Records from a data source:

......

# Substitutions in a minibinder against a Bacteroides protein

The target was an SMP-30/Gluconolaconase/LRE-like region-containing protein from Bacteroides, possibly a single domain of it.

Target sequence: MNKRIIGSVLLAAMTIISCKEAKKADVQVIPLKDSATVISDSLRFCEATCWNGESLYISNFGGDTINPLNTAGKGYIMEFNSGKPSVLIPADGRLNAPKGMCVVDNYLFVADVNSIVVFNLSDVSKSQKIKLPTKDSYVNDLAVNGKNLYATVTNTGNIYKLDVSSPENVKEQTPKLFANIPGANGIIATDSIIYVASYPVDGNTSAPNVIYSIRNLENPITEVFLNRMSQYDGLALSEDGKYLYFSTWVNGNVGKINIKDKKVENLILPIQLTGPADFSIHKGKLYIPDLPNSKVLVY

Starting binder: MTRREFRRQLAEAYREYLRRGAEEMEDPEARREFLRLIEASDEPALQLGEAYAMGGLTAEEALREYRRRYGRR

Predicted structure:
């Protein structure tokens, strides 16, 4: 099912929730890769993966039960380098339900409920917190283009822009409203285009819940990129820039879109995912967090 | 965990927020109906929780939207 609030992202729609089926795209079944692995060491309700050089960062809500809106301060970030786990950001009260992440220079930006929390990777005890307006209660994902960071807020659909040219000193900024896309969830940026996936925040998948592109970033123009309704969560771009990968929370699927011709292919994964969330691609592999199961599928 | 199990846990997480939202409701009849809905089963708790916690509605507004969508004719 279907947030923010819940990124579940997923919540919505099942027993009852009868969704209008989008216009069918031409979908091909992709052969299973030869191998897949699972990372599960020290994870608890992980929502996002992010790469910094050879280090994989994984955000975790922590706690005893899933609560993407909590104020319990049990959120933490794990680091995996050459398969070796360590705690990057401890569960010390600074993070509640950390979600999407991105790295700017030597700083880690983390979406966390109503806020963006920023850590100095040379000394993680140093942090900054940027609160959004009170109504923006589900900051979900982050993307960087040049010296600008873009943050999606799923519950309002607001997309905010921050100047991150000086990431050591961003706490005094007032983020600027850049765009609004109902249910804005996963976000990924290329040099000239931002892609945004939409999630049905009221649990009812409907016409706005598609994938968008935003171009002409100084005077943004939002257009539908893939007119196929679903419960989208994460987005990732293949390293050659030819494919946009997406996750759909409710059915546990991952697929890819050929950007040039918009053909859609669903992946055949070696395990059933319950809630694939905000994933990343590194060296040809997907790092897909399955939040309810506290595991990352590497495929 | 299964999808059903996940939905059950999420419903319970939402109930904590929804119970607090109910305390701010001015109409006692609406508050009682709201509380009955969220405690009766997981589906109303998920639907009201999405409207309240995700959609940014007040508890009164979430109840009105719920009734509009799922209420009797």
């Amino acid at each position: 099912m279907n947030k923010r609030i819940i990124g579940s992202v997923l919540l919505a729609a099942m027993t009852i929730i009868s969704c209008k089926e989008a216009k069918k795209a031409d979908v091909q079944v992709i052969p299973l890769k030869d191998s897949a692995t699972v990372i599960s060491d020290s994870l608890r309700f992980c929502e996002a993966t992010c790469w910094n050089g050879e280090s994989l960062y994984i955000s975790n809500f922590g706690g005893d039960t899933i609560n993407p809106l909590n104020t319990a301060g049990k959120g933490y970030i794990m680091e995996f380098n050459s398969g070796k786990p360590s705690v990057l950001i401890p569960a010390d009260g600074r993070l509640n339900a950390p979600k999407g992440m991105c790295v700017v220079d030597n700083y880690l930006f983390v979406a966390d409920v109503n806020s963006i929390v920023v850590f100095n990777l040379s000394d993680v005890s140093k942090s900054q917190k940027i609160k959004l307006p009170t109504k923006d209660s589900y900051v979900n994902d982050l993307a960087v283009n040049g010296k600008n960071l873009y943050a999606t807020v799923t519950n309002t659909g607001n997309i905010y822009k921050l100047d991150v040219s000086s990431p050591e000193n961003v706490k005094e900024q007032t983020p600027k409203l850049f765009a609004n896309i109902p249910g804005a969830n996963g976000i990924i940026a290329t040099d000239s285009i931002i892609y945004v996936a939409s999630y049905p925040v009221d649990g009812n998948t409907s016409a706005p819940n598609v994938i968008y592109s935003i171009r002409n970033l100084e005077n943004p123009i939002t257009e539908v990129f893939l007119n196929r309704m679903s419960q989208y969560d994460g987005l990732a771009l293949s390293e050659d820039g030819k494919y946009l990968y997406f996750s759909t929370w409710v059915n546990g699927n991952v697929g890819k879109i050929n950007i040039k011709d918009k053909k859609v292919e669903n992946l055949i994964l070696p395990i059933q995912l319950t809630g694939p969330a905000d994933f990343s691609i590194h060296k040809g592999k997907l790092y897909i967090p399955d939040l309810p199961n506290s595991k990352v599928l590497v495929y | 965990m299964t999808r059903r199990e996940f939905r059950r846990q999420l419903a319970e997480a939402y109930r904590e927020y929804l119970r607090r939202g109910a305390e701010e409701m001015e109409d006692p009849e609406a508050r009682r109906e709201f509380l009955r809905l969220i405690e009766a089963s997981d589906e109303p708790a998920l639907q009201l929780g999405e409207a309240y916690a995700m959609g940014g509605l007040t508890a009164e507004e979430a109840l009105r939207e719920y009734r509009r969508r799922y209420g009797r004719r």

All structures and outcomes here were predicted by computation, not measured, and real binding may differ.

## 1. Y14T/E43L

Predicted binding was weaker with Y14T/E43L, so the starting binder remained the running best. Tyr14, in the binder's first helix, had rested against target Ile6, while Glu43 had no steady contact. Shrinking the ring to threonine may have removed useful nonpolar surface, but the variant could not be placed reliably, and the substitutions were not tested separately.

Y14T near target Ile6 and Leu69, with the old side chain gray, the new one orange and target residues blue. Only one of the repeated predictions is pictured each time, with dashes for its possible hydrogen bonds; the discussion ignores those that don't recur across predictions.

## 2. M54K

......

All the records, as written, must be given again.

Task solution:
# Substitutions in a minibinder against a Bacteroides protein

The target was an SMP-30/Gluconolaconase/LRE-like region-containing protein from Bacteroides, possibly a single domain of it.

Target sequence: MNKRIIGSVLLAAMTIISCKEAKKADVQVIPLKDSATVISDSLRFCEATCWNGESLYISNFGGDTINPLNTAGKGYIMEFNSGKPSVLIPADGRLNAPKGMCVVDNYLFVADVNSIVVFNLSDVSKSQKIKLPTKDSYVNDLAVNGKNLYATVTNTGNIYKLDVSSPENVKEQTPKLFANIPGANGIIATDSIIYVASYPVDGNTSAPNVIYSIRNLENPITEVFLNRMSQYDGLALSEDGKYLYFSTWVNGNVGKINIKDKKVENLILPIQLTGPADFSIHKGKLYIPDLPNSKVLVY

Starting binder: MTRREFRRQLAEAYREYLRRGAEEMEDPEARREFLRLIEASDEPALQLGEAYAMGGLTAEEALREYRRRYGRR

Predicted structure:
């Protein structure tokens, strides 16, 4: 099912929730890769993966039960380098339900409920917190283009822009409203285009819940990129820039879109995912967090 | 965990927020109906929780939207 609030992202729609089926795209079944692995060491309700050089960062809500809106301060970030786990950001009260992440220079930006929390990777005890307006209660994902960071807020659909040219000193900024896309969830940026996936925040998948592109970033123009309704969560771009990968929370699927011709292919994964969330691609592999199961599928 | 199990846990997480939202409701009849809905089963708790916690509605507004969508004719 279907947030923010819940990124579940997923919540919505099942027993009852009868969704209008989008216009069918031409979908091909992709052969299973030869191998897949699972990372599960020290994870608890992980929502996002992010790469910094050879280090994989994984955000975790922590706690005893899933609560993407909590104020319990049990959120933490794990680091995996050459398969070796360590705690990057401890569960010390600074993070509640950390979600999407991105790295700017030597700083880690983390979406966390109503806020963006920023850590100095040379000394993680140093942090900054940027609160959004009170109504923006589900900051979900982050993307960087040049010296600008873009943050999606799923519950309002607001997309905010921050100047991150000086990431050591961003706490005094007032983020600027850049765009609004109902249910804005996963976000990924290329040099000239931002892609945004939409999630049905009221649990009812409907016409706005598609994938968008935003171009002409100084005077943004939002257009539908893939007119196929679903419960989208994460987005990732293949390293050659030819494919946009997406996750759909409710059915546990991952697929890819050929950007040039918009053909859609669903992946055949070696395990059933319950809630694939905000994933990343590194060296040809997907790092897909399955939040309810506290595991990352590497495929 | 299964999808059903996940939905059950999420419903319970939402109930904590929804119970607090109910305390701010001015109409006692609406508050009682709201509380009955969220405690009766997981589906109303998920639907009201999405409207309240995700959609940014007040508890009164979430109840009105719920009734509009799922209420009797």
């Amino acid at each position: 099912m279907n947030k923010r609030i819940i990124g579940s992202v997923l919540l919505a729609a099942m027993t009852i929730i009868s969704c209008k089926e989008a216009k069918k795209a031409d979908v091909q079944v992709i052969p299973l890769k030869d191998s897949a692995t699972v990372i599960s060491d020290s994870l608890r309700f992980c929502e996002a993966t992010c790469w910094n050089g050879e280090s994989l960062y994984i955000s975790n809500f922590g706690g005893d039960t899933i609560n993407p809106l909590n104020t319990a301060g049990k959120g933490y970030i794990m680091e995996f380098n050459s398969g070796k786990p360590s705690v990057l950001i401890p569960a010390d009260g600074r993070l509640n339900a950390p979600k999407g992440m991105c790295v700017v220079d030597n700083y880690l930006f983390v979406a966390d409920v109503n806020s963006i929390v920023v850590f100095n990777l040379s000394d993680v005890s140093k942090s900054q917190k940027i609160k959004l307006p009170t109504k923006d209660s589900y900051v979900n994902d982050l993307a960087v283009n040049g010296k600008n960071l873009y943050a999606t807020v799923t519950n309002t659909g607001n997309i905010y822009k921050l100047d991150v040219s000086s990431p050591e000193n961003v706490k005094e900024q007032t983020p600027k409203l850049f765009a609004n896309i109902p249910g804005a969830n996963g976000i990924i940026a290329t040099d000239s285009i931002i892609y945004v996936a939409s999630y049905p925040v009221d649990g009812n998948t409907s016409a706005p819940n598609v994938i968008y592109s935003i171009r002409n970033l100084e005077n943004p123009i939002t257009e539908v990129f893939l007119n196929r309704m679903s419960q989208y969560d994460g987005l990732a771009l293949s390293e050659d820039g030819k494919y946009l990968y997406f996750s759909t929370w409710v059915n546990g699927n991952v697929g890819k879109i050929n950007i040039k011709d918009k053909k859609v292919e669903n992946l055949i994964l070696p395990i059933q995912l319950t809630g694939p969330a905000d994933f990343s691609i590194h060296k040809g592999k997907l790092y897909i967090p399955d939040l309810p199961n506290s595991k990352v599928l590497v495929y | 965990m299964t999808r059903r199990e996940f939905r059950r846990q999420l419903a319970e997480a939402y109930r904590e927020y929804l119970r607090r939202g109910a305390e701010e409701m001015e109409d006692p009849e609406a508050r009682r109906e709201f509380l009955r809905l969220i405690e009766a089963s997981d589906e109303p708790a998920l639907q009201l929780g999405e409207a309240y916690a995700m959609g940014g509605l007040t508890a009164e507004e979430a109840l009105r939207e719920y009734r509009r969508r799922y209420g009797r004719r």

All structures and outcomes here were predicted by computation, not measured, and real binding may differ.

## 1. Y14T/E43L

Predicted binding was weaker with Y14T/E43L, so the starting binder remained the running best. Tyr14, in the binder's first helix, had rested against target Ile6, while Glu43 had no steady contact. Shrinking the ring to threonine may have removed useful nonpolar surface, but the variant could not be placed reliably, and the substitutions were not tested separately.

Y14T near target Ile6 and Leu69, with the old side chain gray, the new one orange and target residues blue. Only one of the repeated predictions is pictured each time, with dashes for its possible hydrogen bonds; the discussion ignores those that don't recur across predictions.

## 2. M54K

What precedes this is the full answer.